You can see the entropy of a system as the amount of information you gain by looking at the system (measured in bits).

Let’s examine the entropy of a single switch. If you know that this switch is stuck in the ON position, you will gain zero information from looking at it. So the entropy is 0.

If now the switch can be both ON and OFF, its entropy is not 0 because you cannot know with certainty its position before looking at it. So what is its value? Well it depends. Imagine you know that 2/3 of the times it’s in the ON position. Then you have a better chance at guessing its position as if it was 50-50. Thus, you gain less information by looking at the switch if chances are 2/3-1/3 or 1/3-2/3 than if they are 50-50 (1/2-1/2). So the entropy of the switch is maximal when the odds are even, ie when it can be in each state with equal probability.

Now consider a system of 100 switches. It can be in 2x2x2x… 100 times states, or 2^100. The number of states is immensely more, but the same rule holds: entropy is maximal when the odds are equal between all states. Or course this maximal is a lot higher than for a single switch because you need to take information on 100 switches (actually it’s simply 100x as much). The universe is the same, just with a lot more degrees of freedom.

You perhaps know the second law of thermodynamics: entropy always increases. This means that any physical system tends towards equalizing the odds. Physically, equal odds correspond to homogeneous systems. That’s why ink irreversibly diffuses in water: it’s pushed by entropy.

About heat: heat makes particles more agitated. They move around more. Let’s say particle A can be in position 1, 2 and 3. When it’s cold it’s gonna be in position 2 90% of the time and in position 1 and 3 5% of the time each. When it’s hot it’s gonna be 40% of the time in 2 and 30% of the time each in 1 and 3. So heat pushes towards equal odds. A consequence is that the second law makes heat easy to create but hard to destroy.
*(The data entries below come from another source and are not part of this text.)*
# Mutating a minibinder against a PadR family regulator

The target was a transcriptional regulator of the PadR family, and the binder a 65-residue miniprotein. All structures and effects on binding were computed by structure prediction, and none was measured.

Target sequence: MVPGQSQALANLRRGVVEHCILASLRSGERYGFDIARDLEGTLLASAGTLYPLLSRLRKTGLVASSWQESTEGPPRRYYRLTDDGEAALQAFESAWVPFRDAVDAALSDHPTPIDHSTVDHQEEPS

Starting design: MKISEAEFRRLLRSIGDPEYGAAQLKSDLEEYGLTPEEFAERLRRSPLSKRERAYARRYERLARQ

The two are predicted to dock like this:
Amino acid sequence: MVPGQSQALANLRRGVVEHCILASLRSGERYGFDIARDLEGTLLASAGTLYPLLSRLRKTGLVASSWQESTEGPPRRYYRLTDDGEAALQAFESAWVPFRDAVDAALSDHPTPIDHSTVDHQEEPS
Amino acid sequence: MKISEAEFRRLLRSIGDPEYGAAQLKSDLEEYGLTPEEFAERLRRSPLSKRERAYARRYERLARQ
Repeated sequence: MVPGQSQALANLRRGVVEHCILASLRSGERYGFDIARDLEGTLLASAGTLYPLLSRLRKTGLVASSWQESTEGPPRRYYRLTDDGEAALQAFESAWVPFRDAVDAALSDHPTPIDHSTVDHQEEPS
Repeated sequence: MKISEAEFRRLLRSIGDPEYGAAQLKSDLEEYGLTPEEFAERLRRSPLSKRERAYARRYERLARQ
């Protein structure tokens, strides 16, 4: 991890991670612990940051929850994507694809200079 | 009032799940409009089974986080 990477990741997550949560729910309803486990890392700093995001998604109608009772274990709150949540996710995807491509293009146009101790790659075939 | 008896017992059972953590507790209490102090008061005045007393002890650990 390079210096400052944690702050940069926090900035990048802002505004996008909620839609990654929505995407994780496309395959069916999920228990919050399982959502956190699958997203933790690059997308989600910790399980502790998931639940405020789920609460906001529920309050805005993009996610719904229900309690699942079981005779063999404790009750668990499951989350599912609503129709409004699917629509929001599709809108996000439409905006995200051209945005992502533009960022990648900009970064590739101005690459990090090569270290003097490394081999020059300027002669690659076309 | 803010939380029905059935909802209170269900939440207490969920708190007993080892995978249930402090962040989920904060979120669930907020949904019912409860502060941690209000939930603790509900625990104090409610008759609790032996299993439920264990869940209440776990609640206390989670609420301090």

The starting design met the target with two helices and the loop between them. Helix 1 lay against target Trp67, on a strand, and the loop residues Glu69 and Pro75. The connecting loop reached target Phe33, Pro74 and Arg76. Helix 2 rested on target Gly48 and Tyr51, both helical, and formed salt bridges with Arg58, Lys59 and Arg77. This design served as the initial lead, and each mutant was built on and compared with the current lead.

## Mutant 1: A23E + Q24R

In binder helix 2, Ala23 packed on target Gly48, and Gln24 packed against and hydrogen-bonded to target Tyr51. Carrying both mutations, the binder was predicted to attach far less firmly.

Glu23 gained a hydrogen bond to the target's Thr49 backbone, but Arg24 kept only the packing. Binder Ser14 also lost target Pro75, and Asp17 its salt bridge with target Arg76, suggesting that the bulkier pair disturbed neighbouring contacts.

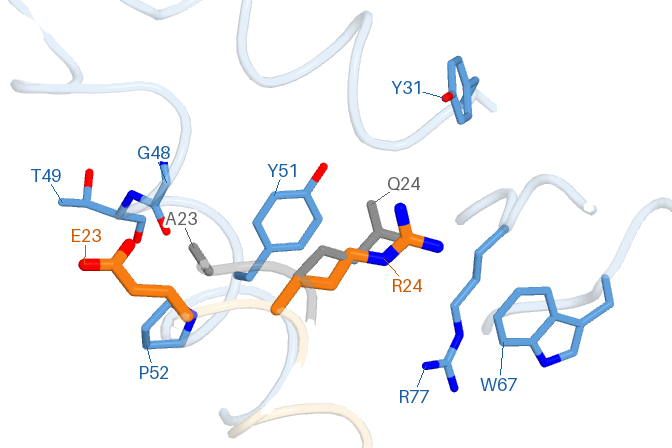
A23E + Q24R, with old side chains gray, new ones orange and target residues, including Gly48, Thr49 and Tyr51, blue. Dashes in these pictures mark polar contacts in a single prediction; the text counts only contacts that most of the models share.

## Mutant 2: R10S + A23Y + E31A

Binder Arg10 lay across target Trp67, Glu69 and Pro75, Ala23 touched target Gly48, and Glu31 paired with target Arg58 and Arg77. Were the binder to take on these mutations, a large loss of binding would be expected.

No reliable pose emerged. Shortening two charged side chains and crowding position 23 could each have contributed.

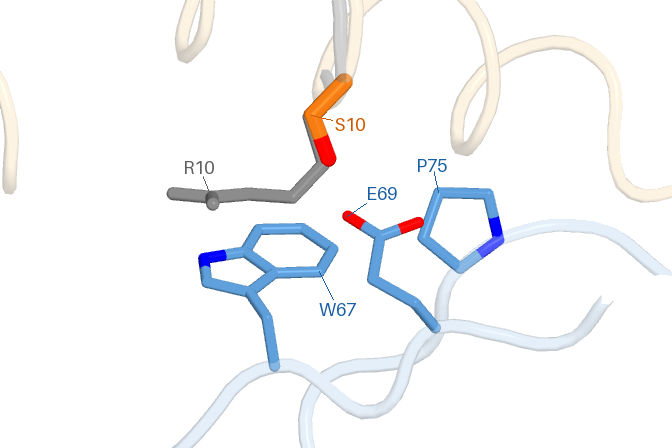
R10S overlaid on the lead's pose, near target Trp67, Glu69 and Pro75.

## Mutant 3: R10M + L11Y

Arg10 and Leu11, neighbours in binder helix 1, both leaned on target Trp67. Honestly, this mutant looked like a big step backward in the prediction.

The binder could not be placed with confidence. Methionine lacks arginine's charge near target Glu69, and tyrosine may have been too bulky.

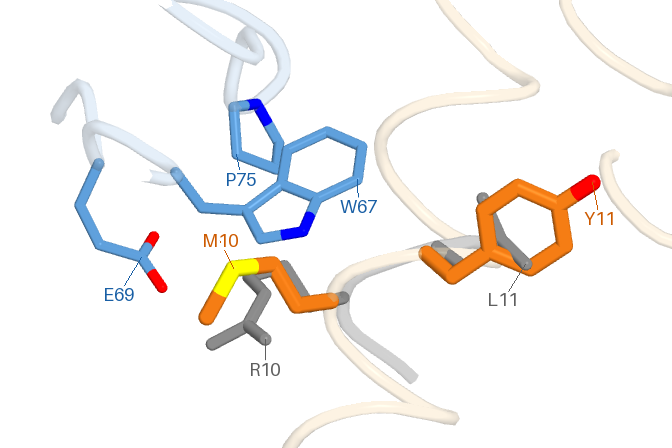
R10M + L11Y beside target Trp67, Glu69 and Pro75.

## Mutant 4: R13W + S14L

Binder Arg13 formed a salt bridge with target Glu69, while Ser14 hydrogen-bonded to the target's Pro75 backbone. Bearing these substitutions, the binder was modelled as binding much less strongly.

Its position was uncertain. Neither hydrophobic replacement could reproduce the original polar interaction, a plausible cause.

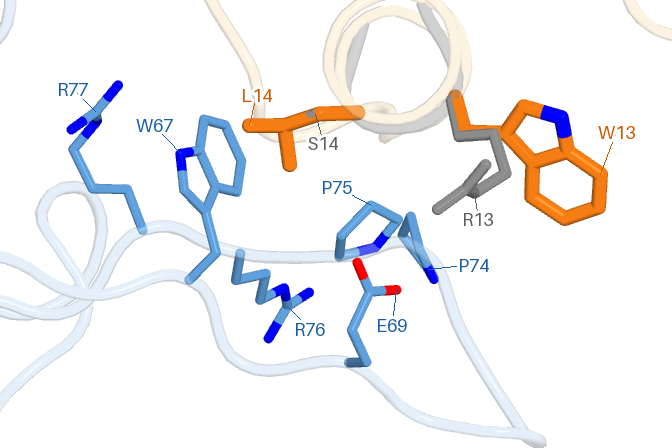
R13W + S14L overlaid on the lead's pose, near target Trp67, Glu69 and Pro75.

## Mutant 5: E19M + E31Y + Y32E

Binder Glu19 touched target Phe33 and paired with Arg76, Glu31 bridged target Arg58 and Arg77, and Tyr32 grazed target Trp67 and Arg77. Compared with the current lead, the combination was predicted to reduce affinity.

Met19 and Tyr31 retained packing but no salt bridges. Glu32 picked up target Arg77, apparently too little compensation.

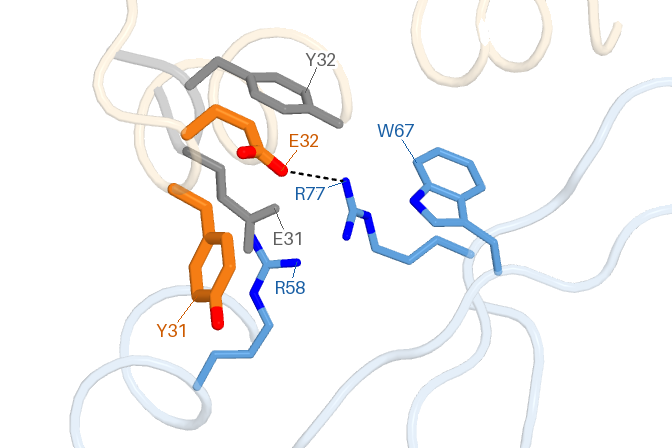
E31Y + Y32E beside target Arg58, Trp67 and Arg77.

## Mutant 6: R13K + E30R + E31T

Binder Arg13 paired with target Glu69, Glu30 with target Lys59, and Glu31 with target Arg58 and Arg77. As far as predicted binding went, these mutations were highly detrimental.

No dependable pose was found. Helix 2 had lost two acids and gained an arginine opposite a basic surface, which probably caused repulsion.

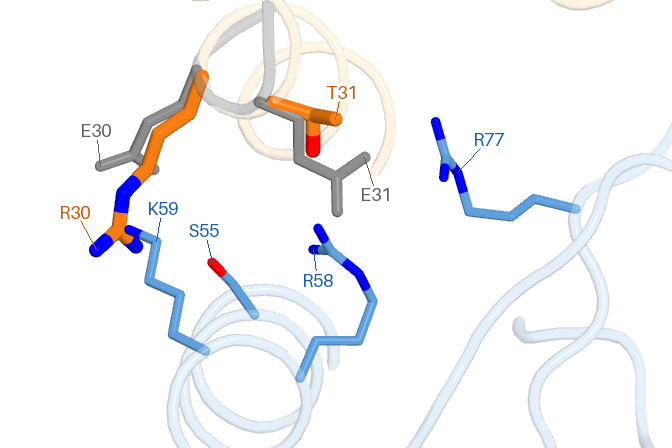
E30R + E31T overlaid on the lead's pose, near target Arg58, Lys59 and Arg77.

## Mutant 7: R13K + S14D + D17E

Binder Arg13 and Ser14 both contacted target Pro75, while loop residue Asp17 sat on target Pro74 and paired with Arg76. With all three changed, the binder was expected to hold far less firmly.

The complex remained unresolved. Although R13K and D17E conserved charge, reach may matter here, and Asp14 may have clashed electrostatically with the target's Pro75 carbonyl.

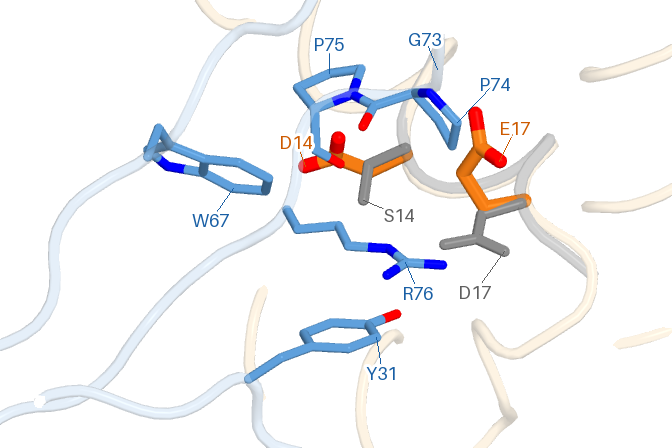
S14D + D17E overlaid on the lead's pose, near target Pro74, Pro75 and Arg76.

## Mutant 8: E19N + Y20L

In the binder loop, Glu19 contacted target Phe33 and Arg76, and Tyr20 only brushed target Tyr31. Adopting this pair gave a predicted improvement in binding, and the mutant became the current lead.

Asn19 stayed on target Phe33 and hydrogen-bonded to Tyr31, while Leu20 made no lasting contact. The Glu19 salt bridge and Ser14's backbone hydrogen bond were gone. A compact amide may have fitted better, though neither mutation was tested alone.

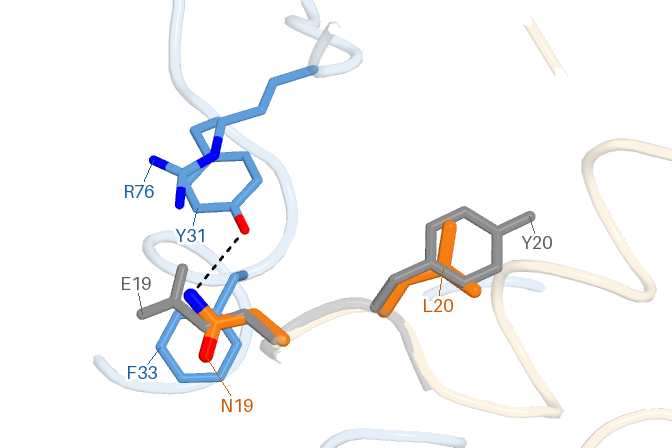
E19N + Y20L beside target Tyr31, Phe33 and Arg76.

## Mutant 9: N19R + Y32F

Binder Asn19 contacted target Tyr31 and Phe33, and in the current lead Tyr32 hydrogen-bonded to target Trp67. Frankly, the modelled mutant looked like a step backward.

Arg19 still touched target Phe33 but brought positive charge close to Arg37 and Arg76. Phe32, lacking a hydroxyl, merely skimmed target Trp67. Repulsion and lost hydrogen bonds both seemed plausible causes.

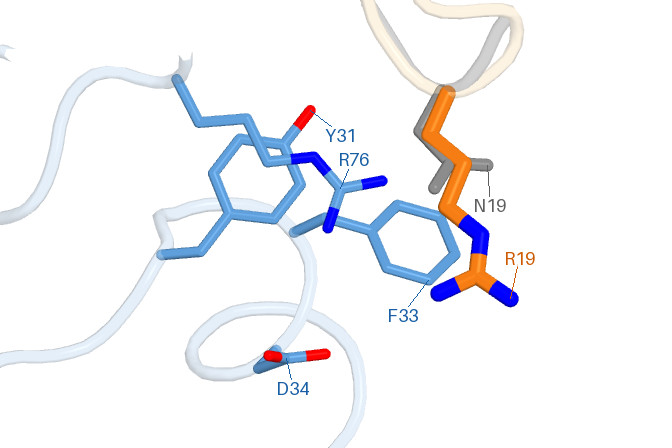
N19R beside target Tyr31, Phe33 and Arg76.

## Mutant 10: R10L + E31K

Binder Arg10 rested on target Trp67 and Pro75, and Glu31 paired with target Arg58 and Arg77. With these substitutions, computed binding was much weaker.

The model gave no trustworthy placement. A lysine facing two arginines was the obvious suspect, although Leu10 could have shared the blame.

You can convert electrical or mechanical energy to heat with almost perfect efficiency, but the opposite direction is much less efficient (typically 30-50%).
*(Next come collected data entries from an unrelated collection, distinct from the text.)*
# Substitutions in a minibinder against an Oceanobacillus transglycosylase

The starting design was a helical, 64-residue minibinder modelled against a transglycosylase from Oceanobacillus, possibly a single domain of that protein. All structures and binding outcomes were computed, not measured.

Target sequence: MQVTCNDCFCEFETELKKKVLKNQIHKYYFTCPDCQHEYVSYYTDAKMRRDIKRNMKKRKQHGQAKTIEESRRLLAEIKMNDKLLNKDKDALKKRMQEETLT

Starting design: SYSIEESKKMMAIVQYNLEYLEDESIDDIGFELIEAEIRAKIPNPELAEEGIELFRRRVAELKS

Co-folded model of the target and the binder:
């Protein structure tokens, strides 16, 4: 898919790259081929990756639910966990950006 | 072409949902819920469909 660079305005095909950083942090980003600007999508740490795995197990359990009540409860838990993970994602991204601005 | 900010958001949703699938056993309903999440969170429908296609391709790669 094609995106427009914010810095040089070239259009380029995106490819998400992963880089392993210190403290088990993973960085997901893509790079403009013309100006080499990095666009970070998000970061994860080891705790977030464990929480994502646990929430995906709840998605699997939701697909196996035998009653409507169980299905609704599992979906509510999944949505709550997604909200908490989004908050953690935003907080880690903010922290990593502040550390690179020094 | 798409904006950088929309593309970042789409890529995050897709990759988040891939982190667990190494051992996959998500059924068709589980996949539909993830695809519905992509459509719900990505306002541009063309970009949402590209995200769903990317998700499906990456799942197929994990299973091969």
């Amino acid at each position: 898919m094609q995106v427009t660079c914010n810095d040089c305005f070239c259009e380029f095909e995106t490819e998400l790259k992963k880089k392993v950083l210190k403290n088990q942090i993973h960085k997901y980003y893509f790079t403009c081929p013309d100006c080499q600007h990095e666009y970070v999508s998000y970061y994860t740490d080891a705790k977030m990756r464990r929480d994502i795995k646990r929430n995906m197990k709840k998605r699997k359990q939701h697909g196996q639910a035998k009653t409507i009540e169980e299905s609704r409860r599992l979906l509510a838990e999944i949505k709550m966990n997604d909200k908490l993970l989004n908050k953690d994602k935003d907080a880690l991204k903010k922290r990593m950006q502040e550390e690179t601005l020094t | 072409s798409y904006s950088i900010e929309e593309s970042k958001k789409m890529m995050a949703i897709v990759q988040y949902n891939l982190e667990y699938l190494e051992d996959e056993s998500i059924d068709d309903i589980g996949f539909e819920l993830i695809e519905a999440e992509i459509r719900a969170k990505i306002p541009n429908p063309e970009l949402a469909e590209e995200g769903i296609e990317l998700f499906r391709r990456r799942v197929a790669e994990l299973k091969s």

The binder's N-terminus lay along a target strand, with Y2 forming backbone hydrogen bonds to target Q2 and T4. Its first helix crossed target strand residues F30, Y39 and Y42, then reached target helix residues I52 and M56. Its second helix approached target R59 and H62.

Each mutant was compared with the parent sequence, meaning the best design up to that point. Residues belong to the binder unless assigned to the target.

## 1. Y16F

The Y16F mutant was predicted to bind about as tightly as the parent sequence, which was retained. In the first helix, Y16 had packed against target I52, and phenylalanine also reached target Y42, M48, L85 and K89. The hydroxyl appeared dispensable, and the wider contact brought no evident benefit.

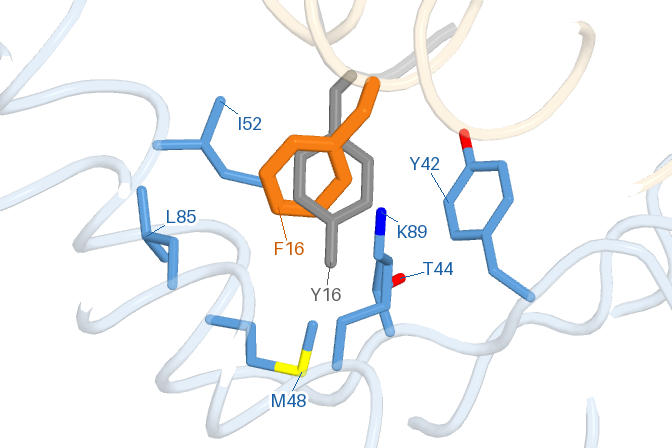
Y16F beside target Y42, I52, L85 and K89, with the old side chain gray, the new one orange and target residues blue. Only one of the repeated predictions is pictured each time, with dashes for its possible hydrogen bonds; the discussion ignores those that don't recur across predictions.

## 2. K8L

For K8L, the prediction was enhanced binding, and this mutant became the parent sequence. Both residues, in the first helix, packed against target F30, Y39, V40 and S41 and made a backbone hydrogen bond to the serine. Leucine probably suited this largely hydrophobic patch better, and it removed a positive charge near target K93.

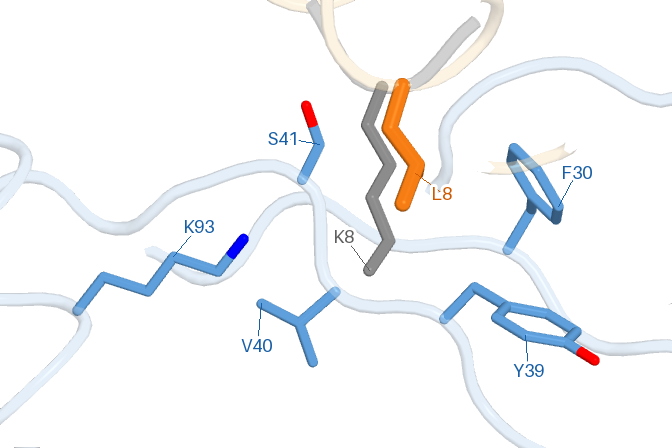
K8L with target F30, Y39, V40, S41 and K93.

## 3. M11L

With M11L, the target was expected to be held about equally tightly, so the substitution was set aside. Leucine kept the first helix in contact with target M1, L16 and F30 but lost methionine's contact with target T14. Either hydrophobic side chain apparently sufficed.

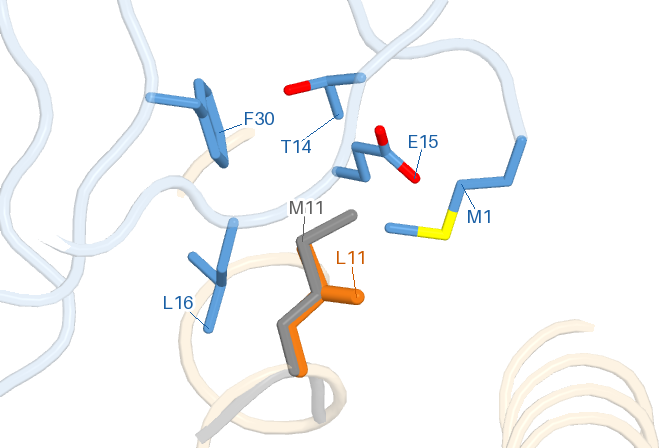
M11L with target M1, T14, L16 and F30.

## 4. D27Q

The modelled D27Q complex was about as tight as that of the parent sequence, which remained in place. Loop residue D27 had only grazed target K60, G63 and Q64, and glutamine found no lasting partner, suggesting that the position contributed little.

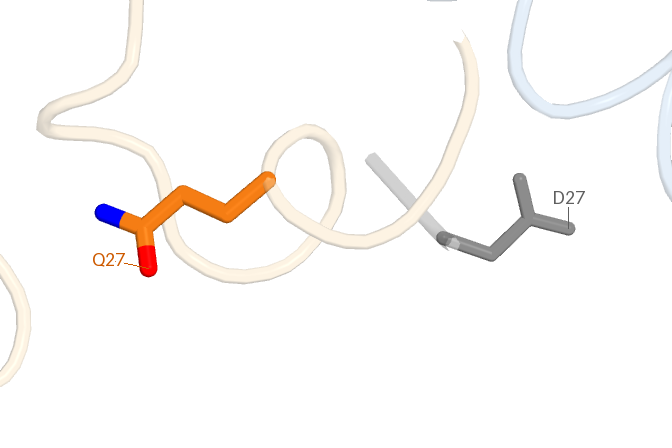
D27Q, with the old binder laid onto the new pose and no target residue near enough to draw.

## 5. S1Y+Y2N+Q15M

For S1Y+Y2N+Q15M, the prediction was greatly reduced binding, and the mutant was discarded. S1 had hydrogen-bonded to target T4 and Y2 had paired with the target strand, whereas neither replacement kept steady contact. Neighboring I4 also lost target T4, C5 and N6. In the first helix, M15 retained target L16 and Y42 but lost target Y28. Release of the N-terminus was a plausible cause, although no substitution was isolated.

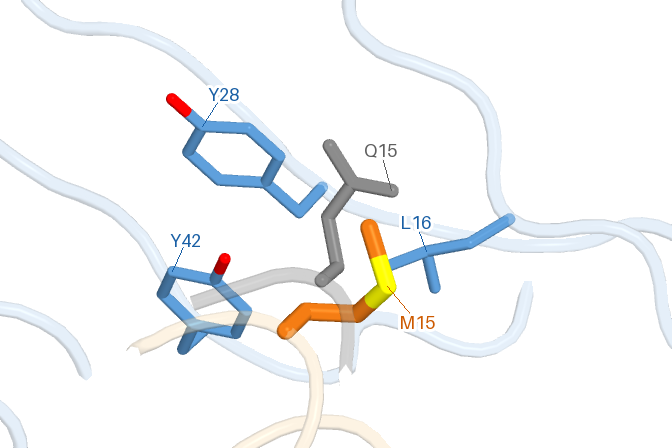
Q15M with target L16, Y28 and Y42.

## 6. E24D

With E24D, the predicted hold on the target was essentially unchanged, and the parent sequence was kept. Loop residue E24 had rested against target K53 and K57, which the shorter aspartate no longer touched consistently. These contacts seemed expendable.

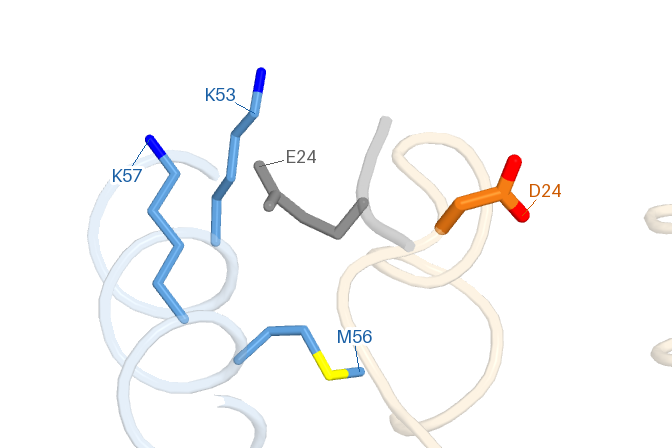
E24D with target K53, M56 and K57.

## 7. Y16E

Final point: making a cold object 10° warmer increases entropy more than making a hot object (of the same mass) 10° warmer. In terms of entropy creation, there are diminishing returns with temperature. That’s why if you put a hot and a cold object in contact, physics will dictate that the heat flows from the hot object to the cold one until they reach equilibrium. Cooling down the hot object destroys less entropy than is created by warming up the cold one.